Task instructions:
Take the data below. Output it exactly from its first line through the line containing "Structure prediction before".

Extracted records:
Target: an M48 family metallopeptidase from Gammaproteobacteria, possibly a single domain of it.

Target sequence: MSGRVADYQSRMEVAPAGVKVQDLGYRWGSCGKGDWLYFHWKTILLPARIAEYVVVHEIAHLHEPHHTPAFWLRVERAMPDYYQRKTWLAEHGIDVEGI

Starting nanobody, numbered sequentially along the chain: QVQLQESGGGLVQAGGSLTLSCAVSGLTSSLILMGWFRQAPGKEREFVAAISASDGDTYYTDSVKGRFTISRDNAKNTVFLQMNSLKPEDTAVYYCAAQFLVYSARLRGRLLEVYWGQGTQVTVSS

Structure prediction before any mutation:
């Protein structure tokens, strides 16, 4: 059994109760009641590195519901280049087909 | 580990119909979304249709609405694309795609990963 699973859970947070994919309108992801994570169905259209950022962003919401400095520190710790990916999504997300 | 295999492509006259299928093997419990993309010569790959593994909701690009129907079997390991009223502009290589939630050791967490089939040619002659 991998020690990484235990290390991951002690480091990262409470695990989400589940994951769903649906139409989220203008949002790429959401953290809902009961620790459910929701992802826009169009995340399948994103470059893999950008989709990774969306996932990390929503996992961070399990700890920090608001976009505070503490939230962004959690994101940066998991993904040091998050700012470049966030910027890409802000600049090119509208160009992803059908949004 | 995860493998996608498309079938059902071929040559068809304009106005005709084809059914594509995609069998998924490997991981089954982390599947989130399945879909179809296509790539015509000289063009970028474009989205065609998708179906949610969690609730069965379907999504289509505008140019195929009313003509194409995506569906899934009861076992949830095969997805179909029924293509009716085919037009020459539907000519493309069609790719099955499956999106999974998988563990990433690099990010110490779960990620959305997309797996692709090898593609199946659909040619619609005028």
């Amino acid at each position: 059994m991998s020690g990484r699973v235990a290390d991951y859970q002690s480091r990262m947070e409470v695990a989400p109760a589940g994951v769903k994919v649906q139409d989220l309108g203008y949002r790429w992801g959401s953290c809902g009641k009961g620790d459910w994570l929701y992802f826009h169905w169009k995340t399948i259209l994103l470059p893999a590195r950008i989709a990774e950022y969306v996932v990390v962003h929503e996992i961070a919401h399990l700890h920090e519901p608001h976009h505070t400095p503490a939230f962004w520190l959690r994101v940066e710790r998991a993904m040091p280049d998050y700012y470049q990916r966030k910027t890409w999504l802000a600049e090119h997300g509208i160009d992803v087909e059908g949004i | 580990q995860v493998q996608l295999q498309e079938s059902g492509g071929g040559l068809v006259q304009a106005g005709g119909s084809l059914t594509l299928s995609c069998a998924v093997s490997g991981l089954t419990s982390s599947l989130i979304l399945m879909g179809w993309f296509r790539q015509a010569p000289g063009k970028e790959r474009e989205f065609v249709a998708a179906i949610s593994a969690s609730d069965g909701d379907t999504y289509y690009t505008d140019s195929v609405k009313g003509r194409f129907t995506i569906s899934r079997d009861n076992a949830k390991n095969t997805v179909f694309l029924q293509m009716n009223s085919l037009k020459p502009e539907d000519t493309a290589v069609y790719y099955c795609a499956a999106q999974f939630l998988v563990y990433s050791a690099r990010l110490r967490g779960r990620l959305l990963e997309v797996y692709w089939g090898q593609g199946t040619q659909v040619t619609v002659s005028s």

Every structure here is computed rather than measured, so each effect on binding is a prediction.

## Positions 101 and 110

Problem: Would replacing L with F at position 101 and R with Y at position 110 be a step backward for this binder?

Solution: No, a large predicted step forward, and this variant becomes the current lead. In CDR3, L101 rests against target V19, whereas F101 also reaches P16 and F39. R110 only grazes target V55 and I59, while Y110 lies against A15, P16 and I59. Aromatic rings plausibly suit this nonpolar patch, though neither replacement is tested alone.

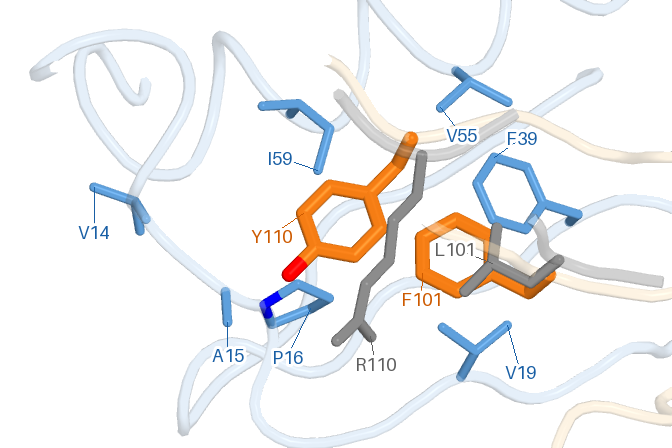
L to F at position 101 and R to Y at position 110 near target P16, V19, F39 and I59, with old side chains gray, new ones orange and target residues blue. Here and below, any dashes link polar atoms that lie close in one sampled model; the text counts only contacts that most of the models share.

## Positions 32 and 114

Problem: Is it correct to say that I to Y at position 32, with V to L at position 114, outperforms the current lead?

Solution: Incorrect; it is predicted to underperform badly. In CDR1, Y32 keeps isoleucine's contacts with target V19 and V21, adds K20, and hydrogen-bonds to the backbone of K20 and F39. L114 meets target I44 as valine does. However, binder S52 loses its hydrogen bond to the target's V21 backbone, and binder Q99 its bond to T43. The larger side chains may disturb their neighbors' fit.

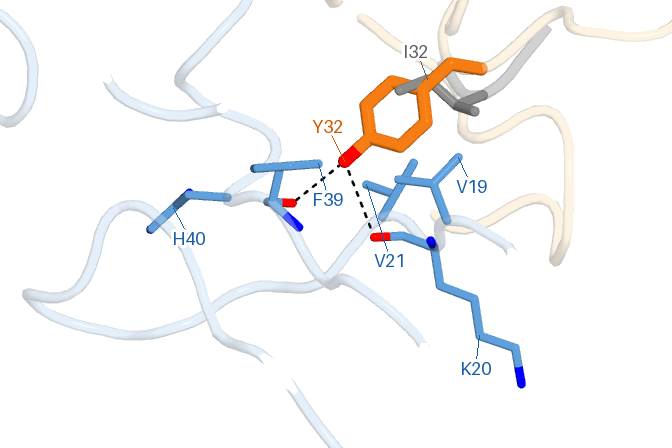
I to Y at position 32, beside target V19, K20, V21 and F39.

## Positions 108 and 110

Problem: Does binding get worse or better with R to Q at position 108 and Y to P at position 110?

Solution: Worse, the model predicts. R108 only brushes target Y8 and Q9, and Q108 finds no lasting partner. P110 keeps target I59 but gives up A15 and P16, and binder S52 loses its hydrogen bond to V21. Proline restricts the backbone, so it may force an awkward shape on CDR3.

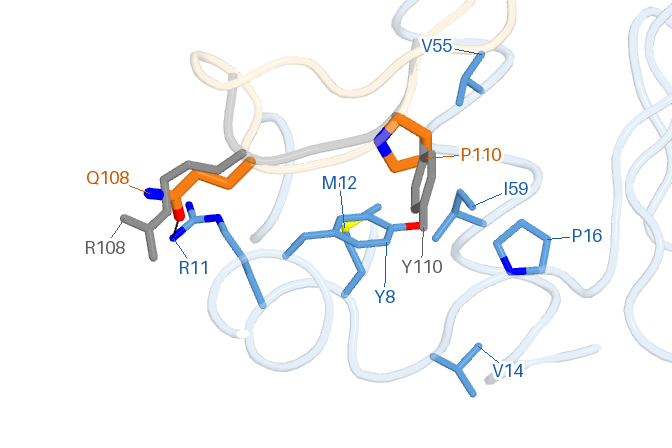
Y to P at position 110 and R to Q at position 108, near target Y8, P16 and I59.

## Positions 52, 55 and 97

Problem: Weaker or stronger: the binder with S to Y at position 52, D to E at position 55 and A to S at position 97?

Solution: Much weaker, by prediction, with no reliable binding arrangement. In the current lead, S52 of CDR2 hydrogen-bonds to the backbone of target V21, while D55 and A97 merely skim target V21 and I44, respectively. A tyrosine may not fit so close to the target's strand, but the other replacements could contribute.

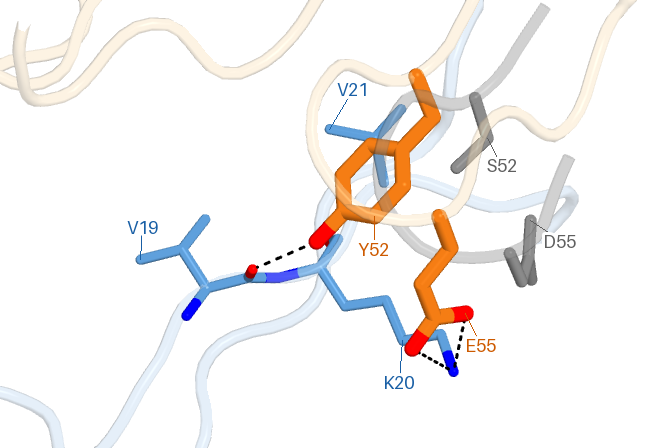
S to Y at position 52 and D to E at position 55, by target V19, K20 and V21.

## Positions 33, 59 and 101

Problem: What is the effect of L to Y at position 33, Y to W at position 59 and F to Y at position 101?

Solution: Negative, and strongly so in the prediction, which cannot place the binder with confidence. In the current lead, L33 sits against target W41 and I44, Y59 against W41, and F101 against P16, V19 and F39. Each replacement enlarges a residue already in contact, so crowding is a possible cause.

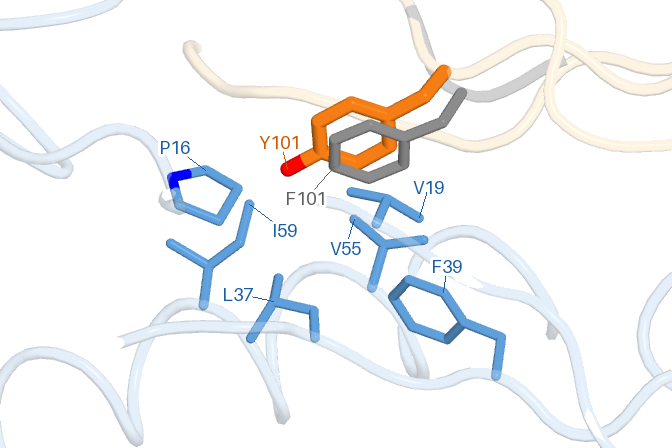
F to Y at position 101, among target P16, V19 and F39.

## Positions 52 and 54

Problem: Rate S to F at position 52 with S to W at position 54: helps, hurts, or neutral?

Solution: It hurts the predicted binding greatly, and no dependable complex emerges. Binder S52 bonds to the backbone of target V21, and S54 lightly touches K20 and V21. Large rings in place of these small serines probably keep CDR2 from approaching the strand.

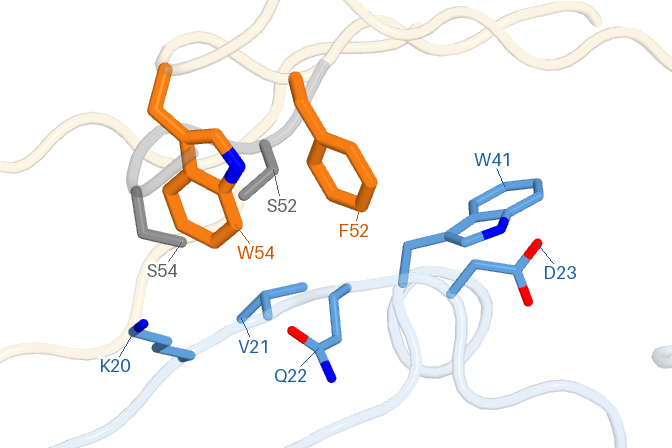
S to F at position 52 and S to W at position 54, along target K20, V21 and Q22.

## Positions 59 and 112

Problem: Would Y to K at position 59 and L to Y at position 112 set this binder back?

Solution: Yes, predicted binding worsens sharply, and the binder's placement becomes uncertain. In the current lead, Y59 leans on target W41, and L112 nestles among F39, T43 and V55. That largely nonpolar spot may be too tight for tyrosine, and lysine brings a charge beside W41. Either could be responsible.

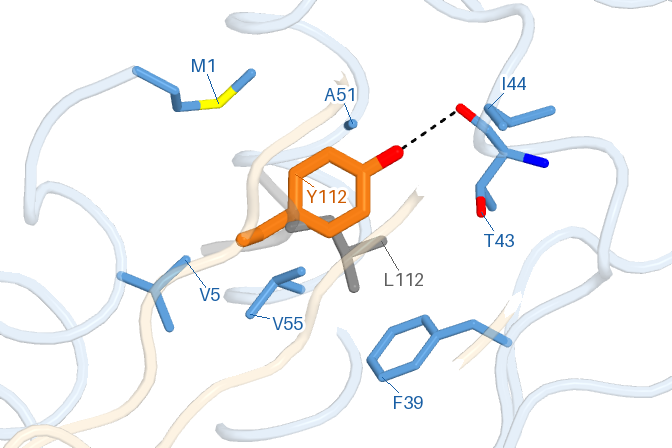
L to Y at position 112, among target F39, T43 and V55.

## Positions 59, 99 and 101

Result:
Target: an M48 family metallopeptidase from Gammaproteobacteria, possibly a single domain of it.

Target sequence: MSGRVADYQSRMEVAPAGVKVQDLGYRWGSCGKGDWLYFHWKTILLPARIAEYVVVHEIAHLHEPHHTPAFWLRVERAMPDYYQRKTWLAEHGIDVEGI

Starting nanobody, numbered sequentially along the chain: QVQLQESGGGLVQAGGSLTLSCAVSGLTSSLILMGWFRQAPGKEREFVAAISASDGDTYYTDSVKGRFTISRDNAKNTVFLQMNSLKPEDTAVYYCAAQFLVYSARLRGRLLEVYWGQGTQVTVSS

Structure prediction before any mutation:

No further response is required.